The West's extensive federal lands, considered by some to be an economic hindrance, are today providing an economic advantage to many communities and businesses in parts of Utah and across the West.

Recent research shows that Western protected public lands — national parks, monuments, wilderness and other areas — provide the region's growing high-tech and services industries a competitive edge. It is a major reason why the Western economy has outperformed the rest of the U.S. key measures of employment growth, population, and personal income during the last four decades.

From 1970 to 2010, the West's employment, for example, grew by 152 percent compared to 78 percent for the rest of the country. This job growth was almost entirely in services industries, such as health care, real estate, high-tech, and finance and insurance. It created 19.3 million net new jobs, many of them high-paying, during the past 40 years.

While key factors such as an educated workforce, access to markets and tax policy will remain important considerations for local economic health, the nation is shifting toward a knowledge-based economy, meaning that more Americans are choosing to live where they can enjoy outdoor recreation and a high quality of life.

This increases the importance of federal public lands, a defining feature of the West. The federal government manages 355 million acres, or 46 percent of all land in the region.

Increasingly, chambers of commerce, local economic development associations and growing companies are using the region's protected federal lands as a tool to recruit entrepreneurs and retain talented employees, leading to a more diverse and expanding economy.
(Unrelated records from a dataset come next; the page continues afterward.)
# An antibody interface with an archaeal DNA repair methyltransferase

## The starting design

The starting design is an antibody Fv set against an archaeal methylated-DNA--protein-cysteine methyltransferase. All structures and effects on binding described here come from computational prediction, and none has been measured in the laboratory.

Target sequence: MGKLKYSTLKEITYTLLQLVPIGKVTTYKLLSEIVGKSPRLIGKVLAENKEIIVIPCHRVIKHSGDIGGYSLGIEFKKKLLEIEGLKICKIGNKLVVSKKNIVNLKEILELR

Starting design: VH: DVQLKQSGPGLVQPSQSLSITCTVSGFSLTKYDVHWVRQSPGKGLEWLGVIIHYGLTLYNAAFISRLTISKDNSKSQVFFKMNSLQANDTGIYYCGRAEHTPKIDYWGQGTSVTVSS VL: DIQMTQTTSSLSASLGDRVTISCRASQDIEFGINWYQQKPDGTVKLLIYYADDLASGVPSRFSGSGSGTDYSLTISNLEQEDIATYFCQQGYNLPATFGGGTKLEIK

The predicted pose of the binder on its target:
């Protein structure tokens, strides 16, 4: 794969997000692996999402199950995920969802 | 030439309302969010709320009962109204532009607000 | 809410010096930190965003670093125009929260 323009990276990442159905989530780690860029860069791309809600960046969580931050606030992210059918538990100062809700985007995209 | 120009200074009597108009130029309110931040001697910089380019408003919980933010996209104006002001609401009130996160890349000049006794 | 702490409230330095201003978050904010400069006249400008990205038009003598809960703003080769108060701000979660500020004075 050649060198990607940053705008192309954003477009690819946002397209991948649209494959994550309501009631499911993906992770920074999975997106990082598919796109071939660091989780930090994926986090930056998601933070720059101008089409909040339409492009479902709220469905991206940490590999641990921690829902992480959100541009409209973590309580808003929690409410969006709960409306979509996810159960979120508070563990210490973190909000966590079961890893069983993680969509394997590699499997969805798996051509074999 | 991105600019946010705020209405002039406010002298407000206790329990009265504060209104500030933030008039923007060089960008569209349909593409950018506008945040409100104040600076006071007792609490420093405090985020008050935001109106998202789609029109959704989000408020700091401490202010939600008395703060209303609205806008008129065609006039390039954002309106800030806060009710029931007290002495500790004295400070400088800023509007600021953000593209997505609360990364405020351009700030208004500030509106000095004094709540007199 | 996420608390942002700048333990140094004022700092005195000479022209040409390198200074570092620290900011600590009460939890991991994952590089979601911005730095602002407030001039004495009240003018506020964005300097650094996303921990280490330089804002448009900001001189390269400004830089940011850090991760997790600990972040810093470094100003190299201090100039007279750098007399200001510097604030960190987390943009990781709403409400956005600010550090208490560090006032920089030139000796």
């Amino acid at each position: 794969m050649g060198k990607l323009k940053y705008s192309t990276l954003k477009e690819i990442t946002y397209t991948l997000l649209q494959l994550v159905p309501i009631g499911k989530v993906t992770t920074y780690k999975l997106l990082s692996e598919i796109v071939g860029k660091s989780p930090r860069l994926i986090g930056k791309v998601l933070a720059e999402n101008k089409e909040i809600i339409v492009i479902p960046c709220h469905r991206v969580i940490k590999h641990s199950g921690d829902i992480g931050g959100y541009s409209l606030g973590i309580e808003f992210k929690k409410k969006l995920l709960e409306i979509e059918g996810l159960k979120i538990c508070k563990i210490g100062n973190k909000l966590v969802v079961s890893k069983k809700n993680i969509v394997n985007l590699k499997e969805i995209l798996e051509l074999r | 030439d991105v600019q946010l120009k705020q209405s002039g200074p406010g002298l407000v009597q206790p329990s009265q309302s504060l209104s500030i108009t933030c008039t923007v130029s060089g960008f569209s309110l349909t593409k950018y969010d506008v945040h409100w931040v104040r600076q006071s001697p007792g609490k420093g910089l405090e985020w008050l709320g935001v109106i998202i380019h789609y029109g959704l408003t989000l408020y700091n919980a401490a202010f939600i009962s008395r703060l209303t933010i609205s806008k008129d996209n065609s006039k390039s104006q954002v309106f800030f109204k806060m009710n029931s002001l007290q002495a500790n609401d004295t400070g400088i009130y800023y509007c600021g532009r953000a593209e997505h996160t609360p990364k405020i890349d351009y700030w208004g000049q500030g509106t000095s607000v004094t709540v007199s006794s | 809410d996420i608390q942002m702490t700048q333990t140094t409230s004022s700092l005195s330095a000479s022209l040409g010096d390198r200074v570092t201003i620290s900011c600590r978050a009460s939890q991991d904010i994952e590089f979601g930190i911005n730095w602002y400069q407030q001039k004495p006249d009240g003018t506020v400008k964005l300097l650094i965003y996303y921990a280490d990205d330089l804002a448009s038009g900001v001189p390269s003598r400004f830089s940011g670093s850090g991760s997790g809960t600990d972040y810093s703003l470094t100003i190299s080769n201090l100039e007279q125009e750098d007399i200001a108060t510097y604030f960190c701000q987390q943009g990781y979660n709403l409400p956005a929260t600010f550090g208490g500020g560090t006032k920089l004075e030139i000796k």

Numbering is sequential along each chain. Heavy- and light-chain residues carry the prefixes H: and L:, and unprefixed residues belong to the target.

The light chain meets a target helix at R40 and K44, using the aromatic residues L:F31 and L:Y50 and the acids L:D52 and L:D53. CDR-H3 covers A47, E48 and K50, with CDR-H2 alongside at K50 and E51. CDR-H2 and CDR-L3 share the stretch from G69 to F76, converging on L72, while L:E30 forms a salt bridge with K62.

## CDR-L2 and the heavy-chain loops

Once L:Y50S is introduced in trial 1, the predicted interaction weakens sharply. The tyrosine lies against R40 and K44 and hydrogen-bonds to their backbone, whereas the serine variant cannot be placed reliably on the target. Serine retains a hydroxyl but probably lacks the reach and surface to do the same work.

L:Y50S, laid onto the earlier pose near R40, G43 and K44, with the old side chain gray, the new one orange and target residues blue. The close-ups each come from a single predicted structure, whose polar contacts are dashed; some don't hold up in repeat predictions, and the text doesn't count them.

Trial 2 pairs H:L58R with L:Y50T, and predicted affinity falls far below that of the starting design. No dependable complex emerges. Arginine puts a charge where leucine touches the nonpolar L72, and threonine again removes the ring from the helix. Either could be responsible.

And these lands are providing a measurable economic edge. Our report, "West is Best: How Public Lands in the West Create a Competitive Economic Advantage," found that these protected public lands support faster rates of job growth and higher levels of per-capita income.
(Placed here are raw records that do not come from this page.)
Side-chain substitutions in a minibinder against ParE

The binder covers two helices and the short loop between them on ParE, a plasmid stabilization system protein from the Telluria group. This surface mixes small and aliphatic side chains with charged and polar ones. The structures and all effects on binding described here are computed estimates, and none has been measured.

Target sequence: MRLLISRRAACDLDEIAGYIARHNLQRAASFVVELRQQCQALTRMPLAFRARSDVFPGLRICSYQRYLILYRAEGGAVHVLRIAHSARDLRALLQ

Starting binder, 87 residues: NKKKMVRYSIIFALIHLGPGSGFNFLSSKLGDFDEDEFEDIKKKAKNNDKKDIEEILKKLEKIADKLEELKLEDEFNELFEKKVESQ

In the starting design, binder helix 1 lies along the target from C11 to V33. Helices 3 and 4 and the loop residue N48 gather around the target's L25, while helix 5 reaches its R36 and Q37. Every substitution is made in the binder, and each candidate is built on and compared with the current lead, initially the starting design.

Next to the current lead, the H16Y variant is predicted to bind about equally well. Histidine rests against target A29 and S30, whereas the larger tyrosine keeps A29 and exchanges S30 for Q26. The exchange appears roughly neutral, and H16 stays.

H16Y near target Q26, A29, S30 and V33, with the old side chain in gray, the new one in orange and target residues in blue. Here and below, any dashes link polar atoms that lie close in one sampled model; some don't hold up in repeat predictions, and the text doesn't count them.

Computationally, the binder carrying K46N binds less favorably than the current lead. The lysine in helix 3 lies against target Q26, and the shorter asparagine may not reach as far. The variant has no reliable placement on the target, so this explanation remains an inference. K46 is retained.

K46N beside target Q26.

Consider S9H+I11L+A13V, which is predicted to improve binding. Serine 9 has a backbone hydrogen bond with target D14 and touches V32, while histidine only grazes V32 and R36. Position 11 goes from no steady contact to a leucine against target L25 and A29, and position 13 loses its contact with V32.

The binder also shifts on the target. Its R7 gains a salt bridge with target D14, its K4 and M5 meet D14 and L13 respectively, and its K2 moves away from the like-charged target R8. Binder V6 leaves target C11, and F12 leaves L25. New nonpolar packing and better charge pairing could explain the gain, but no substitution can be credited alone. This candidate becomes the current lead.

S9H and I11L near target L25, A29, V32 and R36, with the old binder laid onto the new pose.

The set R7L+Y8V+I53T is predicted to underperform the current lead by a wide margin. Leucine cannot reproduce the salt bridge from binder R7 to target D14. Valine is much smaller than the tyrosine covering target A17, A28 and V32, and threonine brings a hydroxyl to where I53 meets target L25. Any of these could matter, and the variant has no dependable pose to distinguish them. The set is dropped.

From 1970 to 2010, Western non-metro counties with more than 30 percent of their land base in federal protected status increased jobs by 345 percent. As the share of federal lands in protected status declines, the rate of job growth declines as well. Rural counties with no protected federal land increased jobs by 83 percent.
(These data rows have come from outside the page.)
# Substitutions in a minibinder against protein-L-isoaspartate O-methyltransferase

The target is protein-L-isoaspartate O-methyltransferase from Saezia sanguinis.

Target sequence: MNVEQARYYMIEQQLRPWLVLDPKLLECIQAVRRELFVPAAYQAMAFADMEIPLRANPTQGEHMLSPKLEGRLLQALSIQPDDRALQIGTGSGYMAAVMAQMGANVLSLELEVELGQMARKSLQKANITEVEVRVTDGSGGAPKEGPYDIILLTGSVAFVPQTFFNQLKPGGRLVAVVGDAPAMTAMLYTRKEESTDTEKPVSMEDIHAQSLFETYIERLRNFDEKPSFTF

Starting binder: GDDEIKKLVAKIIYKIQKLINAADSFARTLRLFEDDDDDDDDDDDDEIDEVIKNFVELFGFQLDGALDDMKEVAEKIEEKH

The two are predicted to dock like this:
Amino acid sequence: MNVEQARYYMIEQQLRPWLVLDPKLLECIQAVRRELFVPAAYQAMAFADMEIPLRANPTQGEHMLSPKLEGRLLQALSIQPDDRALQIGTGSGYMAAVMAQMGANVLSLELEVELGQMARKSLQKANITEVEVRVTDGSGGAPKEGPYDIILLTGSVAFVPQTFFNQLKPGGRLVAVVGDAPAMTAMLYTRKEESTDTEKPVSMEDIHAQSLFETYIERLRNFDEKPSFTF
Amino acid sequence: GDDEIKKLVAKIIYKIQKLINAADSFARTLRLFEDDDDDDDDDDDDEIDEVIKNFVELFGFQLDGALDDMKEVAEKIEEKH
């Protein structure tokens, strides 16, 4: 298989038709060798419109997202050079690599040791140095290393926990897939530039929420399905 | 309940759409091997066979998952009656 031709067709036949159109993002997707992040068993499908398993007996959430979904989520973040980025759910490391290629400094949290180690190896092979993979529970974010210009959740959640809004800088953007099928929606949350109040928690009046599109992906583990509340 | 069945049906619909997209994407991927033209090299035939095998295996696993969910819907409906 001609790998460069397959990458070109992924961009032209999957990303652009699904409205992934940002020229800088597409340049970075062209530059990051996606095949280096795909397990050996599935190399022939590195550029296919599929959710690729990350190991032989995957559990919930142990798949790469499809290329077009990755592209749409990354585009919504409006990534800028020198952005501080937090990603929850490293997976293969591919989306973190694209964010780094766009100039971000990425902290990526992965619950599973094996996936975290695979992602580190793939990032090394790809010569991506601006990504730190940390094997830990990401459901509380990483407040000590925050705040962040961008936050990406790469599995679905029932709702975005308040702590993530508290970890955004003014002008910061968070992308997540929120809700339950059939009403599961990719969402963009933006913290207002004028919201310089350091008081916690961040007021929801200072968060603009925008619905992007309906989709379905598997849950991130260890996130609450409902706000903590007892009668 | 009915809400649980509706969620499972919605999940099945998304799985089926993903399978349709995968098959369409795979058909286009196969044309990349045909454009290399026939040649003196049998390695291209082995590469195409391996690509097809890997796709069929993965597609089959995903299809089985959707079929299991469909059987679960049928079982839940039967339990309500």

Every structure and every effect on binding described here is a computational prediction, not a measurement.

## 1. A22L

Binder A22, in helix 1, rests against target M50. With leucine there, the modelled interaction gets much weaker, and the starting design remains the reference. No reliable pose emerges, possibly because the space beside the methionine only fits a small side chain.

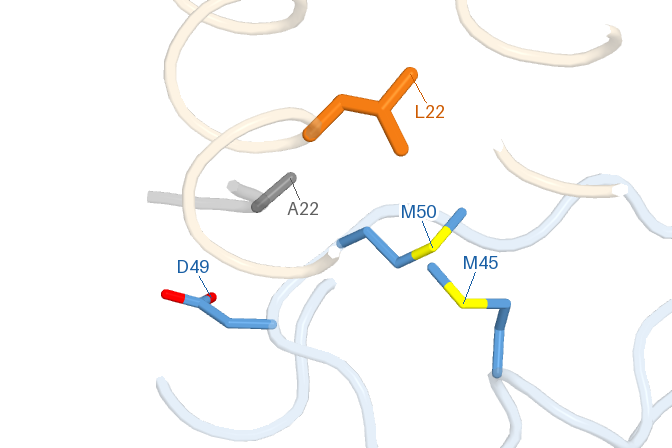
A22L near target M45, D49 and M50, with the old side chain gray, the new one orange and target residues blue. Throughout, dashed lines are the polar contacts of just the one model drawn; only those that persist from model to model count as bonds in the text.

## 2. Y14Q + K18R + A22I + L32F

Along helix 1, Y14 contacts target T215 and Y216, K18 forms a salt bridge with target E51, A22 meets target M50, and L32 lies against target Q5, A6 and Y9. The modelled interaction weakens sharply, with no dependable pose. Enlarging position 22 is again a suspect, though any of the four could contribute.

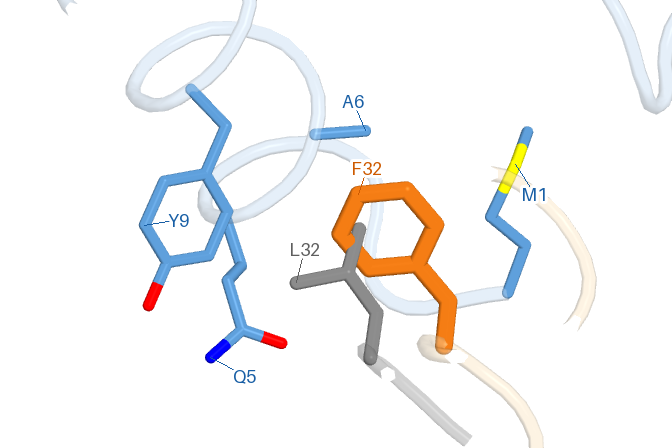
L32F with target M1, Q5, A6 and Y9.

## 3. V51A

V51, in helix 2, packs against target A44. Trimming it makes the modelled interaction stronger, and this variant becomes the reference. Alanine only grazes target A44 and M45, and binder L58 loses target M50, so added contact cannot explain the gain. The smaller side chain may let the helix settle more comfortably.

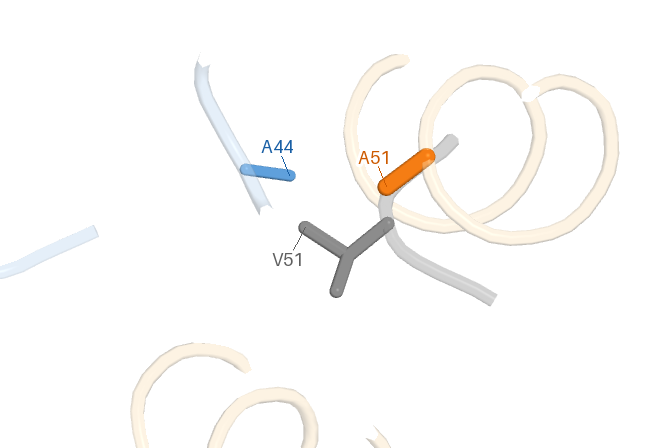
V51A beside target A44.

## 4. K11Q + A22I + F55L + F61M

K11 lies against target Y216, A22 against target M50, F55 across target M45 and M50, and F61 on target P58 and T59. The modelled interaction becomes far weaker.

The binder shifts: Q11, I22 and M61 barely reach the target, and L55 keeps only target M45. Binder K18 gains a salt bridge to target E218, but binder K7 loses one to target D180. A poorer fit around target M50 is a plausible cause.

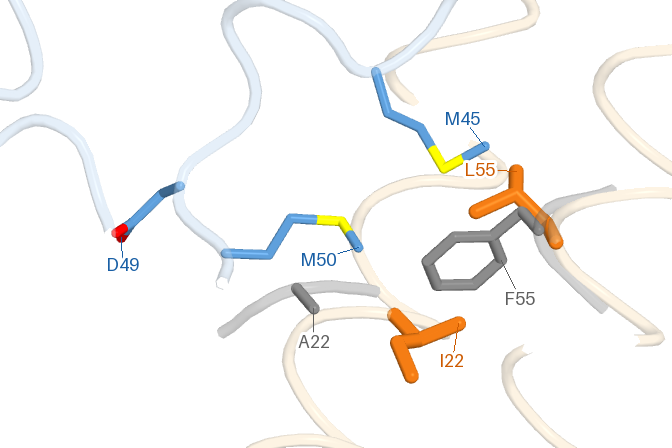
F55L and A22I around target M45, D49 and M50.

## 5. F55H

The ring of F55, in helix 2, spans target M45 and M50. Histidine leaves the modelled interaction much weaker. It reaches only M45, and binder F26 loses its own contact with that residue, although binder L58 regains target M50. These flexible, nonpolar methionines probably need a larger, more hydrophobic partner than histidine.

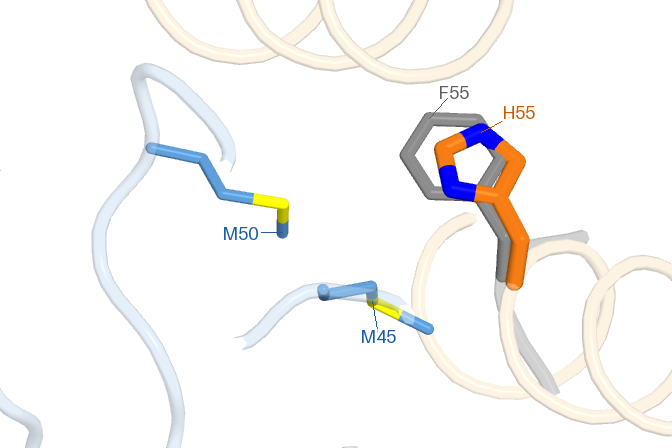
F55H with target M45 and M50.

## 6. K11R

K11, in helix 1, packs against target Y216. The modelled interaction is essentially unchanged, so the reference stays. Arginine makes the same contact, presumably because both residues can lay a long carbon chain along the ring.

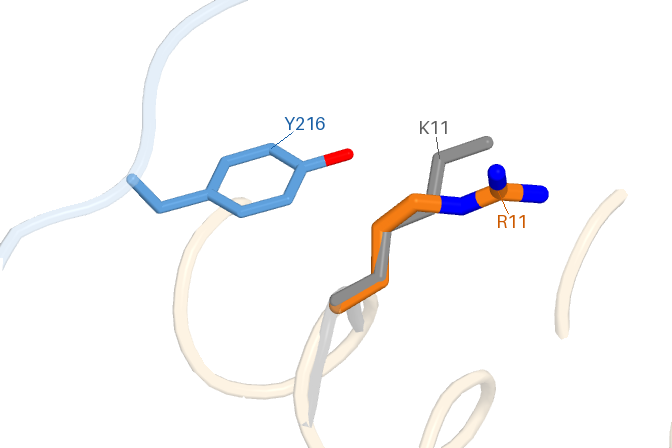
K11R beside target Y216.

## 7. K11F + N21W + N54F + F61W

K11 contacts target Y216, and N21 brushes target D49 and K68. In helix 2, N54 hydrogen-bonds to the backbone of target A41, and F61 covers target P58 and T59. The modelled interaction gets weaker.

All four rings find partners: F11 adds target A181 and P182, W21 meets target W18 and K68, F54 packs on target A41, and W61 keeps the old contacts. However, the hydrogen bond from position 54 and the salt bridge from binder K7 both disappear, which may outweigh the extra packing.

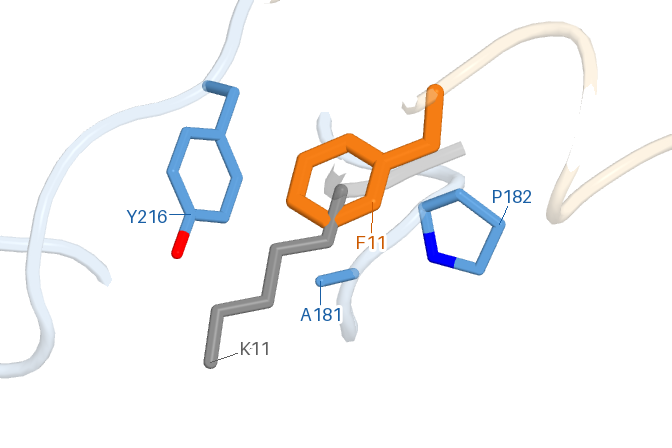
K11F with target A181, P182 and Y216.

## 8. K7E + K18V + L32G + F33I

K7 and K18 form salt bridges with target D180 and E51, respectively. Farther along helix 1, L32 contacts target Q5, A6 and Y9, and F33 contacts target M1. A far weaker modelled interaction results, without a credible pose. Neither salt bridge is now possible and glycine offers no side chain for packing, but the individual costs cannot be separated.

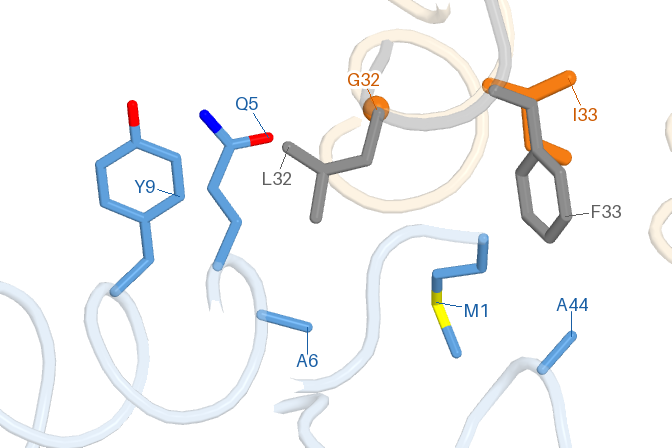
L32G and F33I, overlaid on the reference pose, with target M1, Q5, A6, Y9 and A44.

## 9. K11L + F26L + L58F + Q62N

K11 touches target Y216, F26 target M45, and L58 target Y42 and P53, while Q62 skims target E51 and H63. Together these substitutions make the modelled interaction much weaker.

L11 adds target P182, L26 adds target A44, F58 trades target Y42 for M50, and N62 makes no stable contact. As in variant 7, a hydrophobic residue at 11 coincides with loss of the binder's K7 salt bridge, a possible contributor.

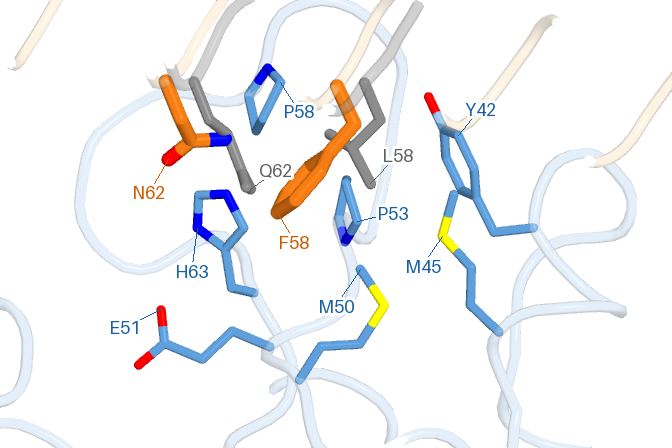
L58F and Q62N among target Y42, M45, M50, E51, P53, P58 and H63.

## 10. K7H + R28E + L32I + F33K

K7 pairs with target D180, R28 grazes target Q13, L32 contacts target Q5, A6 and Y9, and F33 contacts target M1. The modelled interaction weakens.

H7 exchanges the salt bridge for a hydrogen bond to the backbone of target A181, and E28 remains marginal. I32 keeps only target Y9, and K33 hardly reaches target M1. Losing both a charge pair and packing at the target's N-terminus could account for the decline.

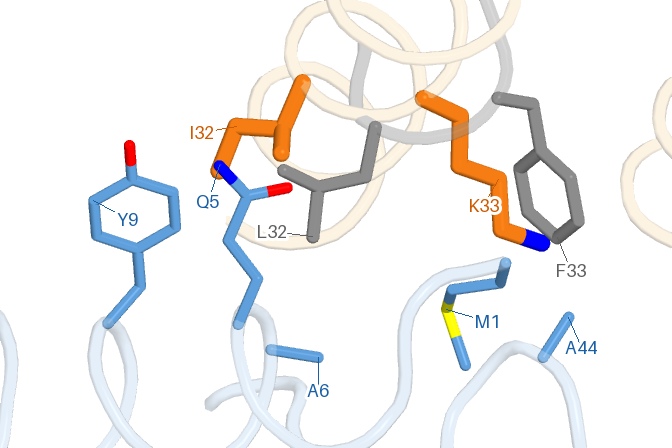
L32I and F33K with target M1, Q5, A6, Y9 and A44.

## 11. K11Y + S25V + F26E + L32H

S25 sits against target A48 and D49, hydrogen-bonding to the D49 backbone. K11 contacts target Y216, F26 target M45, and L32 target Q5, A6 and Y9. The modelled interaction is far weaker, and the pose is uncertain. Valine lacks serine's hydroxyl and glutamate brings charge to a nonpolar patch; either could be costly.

A statistical analysis done as part of our study shows that per-capita income in Western non-metropolitan counties with protected public lands is higher than in other similar counties. For every gain of 10,000 acres of protected public land, average per-capita income in that county in 2010 was $436 higher.

Last year more than 100 U.S. economists and related academics, among them three Nobel winners, urged President Obama to "create jobs and support businesses by investing in our public lands infrastructure and establishing new protected areas such as parks, wilderness, and monuments."

The benefits of the West's protected lands should increase as the region, including non-metro counties, continues to shift toward a knowledge-based economy.

Our findings and those of others raise important questions for policy makers and community leaders about which federal, state, and local policies and investments will maximize the value of protected public lands for the continued growth of western businesses and communities.

Ray Rasker is executive director of Headwaters Economics, a Montana-based independent research group that focuses on community development and land management across the West.